→ **Problem to solve**
Select the lines of the records containing the word "complex" and list them.
---
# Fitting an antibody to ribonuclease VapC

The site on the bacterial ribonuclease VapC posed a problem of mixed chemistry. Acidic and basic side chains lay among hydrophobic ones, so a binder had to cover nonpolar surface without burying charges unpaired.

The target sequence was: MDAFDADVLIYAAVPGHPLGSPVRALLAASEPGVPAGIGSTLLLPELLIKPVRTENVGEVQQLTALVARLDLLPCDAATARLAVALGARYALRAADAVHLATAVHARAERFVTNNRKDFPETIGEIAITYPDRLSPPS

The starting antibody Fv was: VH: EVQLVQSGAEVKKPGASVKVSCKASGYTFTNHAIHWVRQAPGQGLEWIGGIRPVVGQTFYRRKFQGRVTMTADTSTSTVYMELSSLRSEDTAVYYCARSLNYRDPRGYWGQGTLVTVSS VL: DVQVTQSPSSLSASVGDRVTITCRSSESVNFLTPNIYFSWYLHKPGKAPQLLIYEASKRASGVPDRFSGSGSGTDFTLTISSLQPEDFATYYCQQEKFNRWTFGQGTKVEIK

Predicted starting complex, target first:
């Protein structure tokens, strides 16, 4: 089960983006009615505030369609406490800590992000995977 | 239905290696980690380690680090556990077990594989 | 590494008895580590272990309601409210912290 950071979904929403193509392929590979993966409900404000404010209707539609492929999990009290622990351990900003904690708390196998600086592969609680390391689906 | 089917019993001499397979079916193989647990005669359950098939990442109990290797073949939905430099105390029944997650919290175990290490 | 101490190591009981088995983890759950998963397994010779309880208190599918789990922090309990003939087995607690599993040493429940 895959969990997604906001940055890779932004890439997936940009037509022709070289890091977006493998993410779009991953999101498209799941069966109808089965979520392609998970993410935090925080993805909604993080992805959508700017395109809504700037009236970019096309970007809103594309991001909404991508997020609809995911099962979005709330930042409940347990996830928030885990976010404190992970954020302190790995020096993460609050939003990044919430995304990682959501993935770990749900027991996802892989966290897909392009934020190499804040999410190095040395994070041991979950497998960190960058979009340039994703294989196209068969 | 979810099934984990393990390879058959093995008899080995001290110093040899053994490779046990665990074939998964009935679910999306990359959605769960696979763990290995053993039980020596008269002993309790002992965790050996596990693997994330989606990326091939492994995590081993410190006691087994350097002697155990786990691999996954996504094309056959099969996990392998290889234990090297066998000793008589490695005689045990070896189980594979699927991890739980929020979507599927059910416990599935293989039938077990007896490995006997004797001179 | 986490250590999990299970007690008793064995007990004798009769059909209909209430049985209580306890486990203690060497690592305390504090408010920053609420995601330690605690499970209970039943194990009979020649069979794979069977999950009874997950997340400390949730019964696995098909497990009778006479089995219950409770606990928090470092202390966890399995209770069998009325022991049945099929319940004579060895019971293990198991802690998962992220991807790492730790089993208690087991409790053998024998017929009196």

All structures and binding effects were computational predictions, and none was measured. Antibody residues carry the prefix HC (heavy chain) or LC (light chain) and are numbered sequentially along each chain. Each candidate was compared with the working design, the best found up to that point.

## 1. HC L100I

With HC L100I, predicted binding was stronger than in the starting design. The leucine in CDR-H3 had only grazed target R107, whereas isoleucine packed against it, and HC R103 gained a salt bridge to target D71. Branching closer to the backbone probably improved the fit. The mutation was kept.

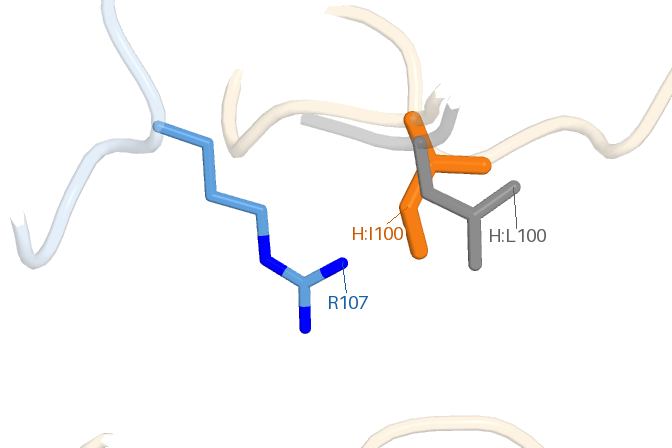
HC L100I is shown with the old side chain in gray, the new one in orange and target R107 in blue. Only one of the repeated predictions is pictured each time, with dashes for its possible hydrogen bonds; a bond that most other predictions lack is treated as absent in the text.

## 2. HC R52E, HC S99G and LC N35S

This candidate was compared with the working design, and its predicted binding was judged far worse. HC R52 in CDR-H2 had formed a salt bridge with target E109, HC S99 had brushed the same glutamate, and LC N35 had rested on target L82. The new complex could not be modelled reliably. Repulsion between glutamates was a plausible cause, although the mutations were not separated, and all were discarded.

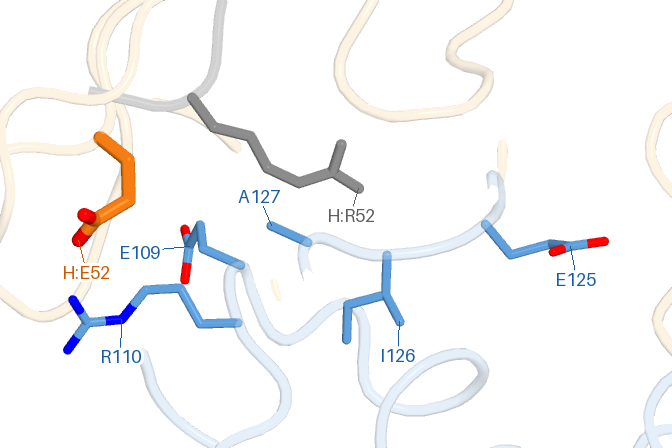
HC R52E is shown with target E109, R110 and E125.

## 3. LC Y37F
---
→ **Expected output**
Predicted starting complex, target first:
This candidate was compared with the working design, and its predicted binding was judged far worse. HC R52 in CDR-H2 had formed a salt bridge with target E109, HC S99 had brushed the same glutamate, and LC N35 had rested on target L82. The new complex could not be modelled reliably. Repulsion between glutamates was a plausible cause, although the mutations were not separated, and all were discarded.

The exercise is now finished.